Stored dataset items:
* * * * *

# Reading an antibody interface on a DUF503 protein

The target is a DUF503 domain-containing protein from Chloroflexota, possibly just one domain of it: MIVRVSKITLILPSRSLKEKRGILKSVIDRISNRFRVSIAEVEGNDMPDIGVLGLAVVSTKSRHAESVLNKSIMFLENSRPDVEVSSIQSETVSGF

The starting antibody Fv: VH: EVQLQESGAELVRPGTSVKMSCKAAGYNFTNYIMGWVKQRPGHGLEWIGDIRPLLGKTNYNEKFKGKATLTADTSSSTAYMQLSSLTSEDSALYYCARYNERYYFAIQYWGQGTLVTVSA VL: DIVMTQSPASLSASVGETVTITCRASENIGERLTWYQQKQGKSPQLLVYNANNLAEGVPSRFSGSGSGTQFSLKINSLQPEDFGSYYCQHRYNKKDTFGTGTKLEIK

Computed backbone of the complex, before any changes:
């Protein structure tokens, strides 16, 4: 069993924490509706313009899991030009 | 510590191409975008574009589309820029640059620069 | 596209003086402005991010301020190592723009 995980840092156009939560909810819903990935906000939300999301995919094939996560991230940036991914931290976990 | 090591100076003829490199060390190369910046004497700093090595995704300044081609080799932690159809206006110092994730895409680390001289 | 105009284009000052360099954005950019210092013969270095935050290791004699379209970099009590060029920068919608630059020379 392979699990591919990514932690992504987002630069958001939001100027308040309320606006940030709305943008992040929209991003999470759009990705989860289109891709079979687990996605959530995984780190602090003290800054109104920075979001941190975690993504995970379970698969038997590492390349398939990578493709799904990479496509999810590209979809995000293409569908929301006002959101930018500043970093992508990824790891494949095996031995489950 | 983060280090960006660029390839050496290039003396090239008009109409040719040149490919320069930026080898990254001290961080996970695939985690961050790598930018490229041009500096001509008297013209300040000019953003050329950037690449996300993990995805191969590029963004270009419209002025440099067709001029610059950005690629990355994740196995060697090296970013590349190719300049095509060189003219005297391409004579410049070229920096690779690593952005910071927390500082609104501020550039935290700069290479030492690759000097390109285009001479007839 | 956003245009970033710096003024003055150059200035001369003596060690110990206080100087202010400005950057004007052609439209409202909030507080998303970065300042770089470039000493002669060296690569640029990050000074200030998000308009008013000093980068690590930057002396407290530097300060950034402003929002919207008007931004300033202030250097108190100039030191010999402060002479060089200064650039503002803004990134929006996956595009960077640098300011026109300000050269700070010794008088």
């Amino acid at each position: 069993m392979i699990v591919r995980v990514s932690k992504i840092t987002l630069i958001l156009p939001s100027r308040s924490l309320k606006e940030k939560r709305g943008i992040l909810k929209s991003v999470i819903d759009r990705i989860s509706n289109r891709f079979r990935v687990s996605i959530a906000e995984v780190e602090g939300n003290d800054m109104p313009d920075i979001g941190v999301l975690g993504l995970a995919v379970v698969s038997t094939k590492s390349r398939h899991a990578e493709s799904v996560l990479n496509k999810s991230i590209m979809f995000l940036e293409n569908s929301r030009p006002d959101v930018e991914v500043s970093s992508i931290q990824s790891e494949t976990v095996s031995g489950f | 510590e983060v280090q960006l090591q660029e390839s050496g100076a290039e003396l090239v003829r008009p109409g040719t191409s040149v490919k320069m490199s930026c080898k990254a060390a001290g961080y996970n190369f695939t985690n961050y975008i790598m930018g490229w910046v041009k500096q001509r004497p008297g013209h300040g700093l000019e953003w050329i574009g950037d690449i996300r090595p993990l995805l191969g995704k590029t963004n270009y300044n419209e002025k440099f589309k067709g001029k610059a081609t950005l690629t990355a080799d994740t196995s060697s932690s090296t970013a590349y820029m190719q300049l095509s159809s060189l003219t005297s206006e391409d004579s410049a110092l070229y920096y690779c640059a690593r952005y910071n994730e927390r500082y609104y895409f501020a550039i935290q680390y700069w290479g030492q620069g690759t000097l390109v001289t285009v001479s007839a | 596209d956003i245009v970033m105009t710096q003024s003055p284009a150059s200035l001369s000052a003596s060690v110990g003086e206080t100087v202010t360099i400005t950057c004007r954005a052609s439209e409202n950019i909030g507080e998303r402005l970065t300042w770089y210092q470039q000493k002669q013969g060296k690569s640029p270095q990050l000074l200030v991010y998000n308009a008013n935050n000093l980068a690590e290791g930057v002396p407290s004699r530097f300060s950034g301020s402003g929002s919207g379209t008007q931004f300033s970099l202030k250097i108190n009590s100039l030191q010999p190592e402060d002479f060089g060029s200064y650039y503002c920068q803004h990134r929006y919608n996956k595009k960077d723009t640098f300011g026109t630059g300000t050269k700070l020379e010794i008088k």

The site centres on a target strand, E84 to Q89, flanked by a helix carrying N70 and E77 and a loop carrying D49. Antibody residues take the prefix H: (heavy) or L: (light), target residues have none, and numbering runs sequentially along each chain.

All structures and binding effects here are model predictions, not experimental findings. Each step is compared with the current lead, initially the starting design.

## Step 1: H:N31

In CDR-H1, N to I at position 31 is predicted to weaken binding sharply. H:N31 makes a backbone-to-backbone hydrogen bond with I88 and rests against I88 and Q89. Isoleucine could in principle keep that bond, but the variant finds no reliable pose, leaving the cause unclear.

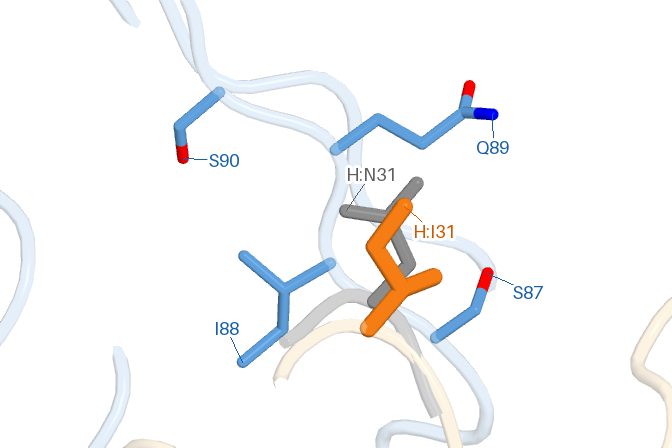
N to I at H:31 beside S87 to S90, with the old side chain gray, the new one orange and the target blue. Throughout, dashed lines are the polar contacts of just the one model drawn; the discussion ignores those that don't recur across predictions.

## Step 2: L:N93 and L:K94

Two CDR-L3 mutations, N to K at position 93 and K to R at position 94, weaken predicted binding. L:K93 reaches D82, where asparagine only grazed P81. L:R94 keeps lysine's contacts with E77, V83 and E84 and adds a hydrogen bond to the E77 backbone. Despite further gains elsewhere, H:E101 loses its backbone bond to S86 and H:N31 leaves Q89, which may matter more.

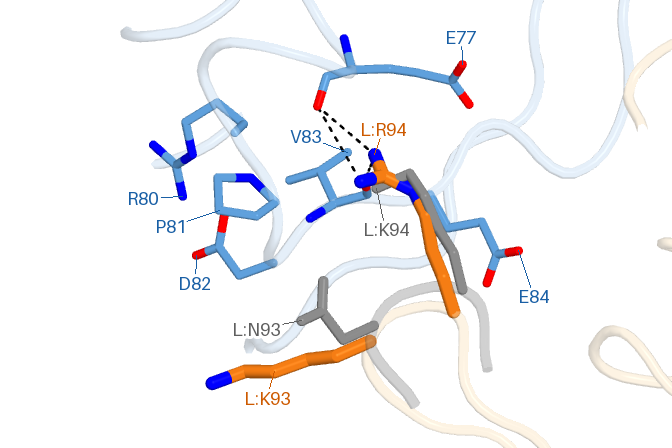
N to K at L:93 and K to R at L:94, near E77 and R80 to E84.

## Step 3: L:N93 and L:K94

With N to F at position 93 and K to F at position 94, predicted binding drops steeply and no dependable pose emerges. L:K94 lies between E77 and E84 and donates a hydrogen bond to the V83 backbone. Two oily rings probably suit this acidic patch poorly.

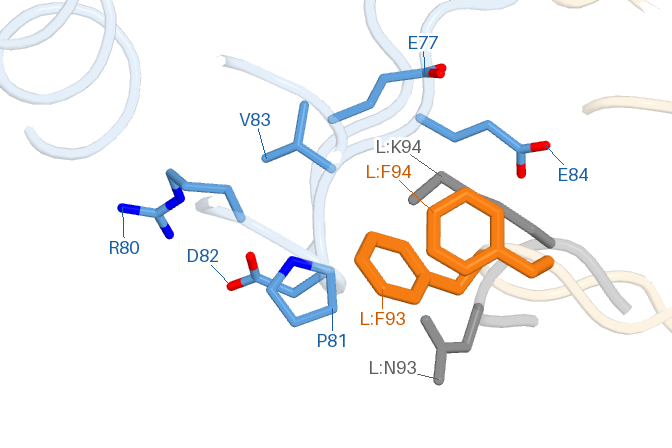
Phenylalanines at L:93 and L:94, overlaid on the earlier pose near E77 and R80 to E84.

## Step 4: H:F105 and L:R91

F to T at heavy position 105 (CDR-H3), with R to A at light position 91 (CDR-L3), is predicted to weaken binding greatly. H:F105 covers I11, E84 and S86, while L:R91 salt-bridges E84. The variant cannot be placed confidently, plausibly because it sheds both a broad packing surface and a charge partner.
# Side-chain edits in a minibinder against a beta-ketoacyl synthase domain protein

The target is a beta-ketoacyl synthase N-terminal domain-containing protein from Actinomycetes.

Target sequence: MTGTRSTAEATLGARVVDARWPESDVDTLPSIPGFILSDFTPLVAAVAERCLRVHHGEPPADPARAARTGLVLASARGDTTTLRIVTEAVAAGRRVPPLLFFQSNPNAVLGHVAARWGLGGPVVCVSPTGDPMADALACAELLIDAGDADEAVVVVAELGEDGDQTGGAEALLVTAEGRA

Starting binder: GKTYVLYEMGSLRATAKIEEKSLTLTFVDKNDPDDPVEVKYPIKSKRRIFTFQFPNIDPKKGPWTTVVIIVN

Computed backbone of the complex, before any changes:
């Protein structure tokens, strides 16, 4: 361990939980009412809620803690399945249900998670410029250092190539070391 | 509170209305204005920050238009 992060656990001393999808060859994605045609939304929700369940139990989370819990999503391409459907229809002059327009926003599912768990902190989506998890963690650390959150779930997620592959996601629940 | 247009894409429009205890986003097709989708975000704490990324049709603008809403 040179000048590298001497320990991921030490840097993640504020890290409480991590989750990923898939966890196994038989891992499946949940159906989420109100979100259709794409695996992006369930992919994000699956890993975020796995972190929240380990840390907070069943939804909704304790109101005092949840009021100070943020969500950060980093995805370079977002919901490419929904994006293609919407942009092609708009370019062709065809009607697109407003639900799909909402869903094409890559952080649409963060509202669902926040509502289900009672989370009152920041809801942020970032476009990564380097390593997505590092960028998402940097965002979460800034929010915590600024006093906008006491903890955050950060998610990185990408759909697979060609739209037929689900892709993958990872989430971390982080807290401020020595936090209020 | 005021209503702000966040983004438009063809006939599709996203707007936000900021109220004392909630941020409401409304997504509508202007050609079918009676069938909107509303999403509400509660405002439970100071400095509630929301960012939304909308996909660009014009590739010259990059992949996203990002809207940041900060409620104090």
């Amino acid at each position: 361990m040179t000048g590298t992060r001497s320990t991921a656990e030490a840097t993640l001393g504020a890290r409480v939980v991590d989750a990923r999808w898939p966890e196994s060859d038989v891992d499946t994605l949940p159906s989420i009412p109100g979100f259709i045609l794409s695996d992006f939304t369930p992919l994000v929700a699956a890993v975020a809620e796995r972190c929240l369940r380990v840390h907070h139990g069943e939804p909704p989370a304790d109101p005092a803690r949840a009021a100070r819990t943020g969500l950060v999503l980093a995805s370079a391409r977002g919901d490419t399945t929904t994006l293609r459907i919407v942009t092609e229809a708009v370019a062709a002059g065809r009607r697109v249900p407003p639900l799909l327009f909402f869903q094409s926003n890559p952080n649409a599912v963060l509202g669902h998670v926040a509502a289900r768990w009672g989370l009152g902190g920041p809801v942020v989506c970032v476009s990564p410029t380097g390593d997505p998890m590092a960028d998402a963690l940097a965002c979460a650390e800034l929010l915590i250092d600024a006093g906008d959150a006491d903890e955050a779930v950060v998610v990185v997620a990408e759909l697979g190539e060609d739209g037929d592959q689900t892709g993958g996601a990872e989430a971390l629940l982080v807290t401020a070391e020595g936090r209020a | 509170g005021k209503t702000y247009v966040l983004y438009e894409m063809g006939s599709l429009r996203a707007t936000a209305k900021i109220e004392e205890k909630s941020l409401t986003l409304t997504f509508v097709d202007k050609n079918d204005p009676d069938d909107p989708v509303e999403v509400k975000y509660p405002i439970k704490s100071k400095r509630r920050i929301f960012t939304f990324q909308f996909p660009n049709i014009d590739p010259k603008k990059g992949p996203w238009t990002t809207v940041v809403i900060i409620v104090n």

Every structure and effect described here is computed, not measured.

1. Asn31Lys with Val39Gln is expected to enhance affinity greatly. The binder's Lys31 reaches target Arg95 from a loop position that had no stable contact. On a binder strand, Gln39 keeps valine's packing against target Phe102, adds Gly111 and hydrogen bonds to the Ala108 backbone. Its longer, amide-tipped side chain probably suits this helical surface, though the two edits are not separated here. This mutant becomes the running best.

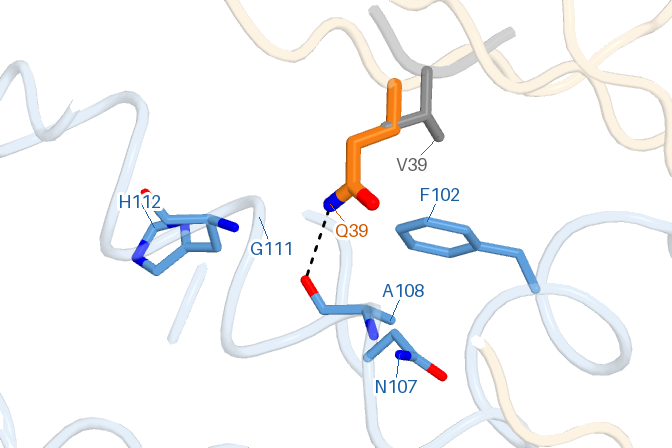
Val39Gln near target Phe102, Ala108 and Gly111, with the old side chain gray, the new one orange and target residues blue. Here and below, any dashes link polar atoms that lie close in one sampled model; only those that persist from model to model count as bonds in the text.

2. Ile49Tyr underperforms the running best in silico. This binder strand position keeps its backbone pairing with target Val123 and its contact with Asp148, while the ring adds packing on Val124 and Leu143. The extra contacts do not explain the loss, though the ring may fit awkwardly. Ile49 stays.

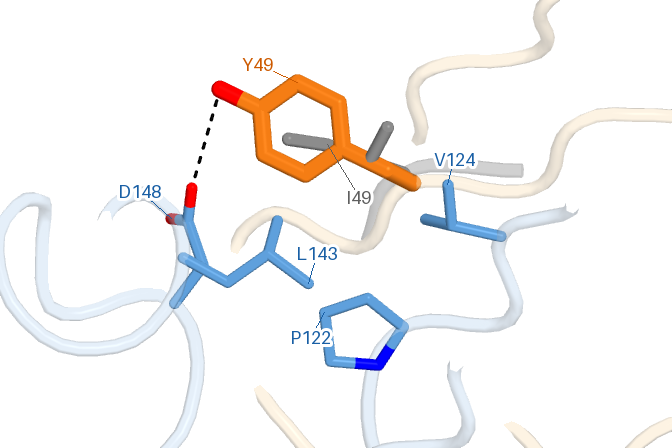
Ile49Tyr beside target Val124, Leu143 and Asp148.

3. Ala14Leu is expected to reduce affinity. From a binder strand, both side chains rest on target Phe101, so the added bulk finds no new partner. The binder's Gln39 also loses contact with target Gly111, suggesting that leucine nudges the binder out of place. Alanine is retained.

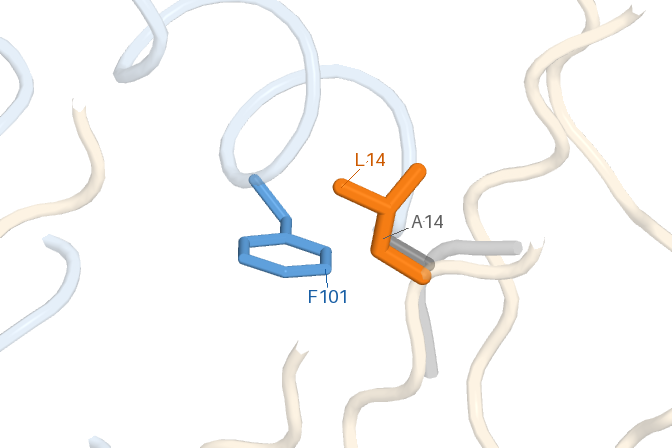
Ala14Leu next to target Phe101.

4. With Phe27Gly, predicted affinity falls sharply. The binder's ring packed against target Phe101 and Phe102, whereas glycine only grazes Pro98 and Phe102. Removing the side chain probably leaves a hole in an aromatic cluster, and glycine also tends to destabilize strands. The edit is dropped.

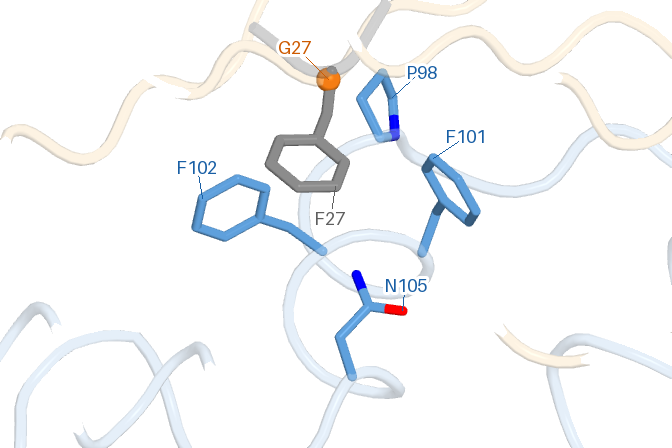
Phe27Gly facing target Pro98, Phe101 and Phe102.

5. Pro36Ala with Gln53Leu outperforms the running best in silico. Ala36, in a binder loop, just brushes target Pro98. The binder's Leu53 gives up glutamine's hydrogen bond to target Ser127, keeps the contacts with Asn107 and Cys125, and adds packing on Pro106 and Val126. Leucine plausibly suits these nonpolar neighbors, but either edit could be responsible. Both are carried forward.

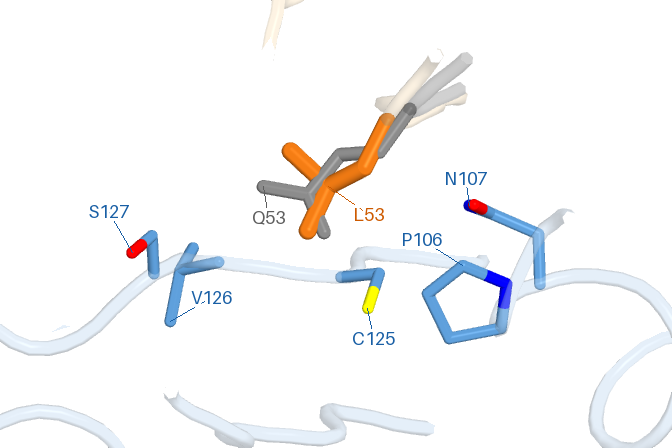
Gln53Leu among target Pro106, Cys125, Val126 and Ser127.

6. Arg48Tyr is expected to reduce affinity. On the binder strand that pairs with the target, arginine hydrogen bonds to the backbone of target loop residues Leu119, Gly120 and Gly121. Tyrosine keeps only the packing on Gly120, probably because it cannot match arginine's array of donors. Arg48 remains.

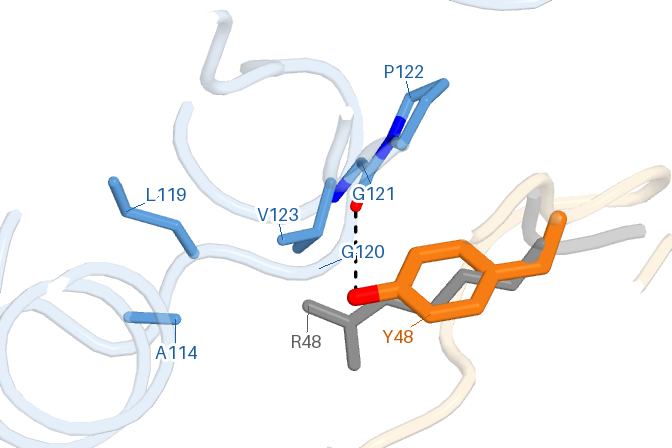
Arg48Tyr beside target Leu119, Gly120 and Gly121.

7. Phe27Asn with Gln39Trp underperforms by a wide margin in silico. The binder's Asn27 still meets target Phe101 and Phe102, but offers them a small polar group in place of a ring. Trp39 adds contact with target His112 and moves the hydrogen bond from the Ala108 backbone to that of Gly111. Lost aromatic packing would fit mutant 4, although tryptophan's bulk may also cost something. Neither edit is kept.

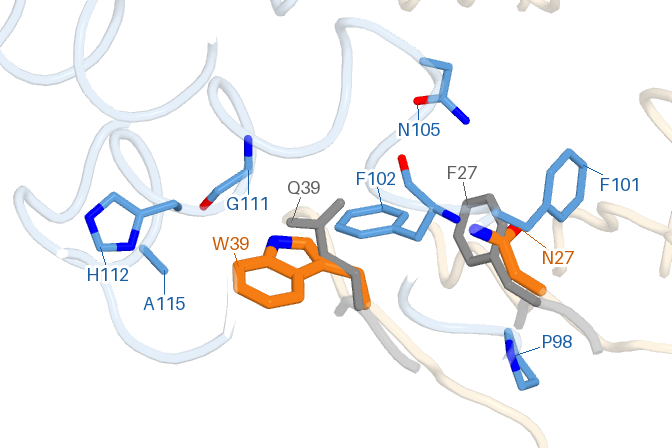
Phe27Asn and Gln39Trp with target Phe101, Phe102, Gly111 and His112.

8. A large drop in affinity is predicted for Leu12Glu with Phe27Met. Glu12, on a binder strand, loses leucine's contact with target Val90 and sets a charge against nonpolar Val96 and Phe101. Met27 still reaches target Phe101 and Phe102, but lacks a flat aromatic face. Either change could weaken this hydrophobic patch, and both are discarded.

* * * * *

ACTION ITEM
The lines sought are those in the data above that include the string "blue"; copy each one.

TASK RESPONSE
N to I at H:31 beside S87 to S90, with the old side chain gray, the new one orange and the target blue. Throughout, dashed lines are the polar contacts of just the one model drawn; the discussion ignores those that don't recur across predictions.
Val39Gln near target Phe102, Ala108 and Gly111, with the old side chain gray, the new one orange and target residues blue. Here and below, any dashes link polar atoms that lie close in one sampled model; only those that persist from model to model count as bonds in the text.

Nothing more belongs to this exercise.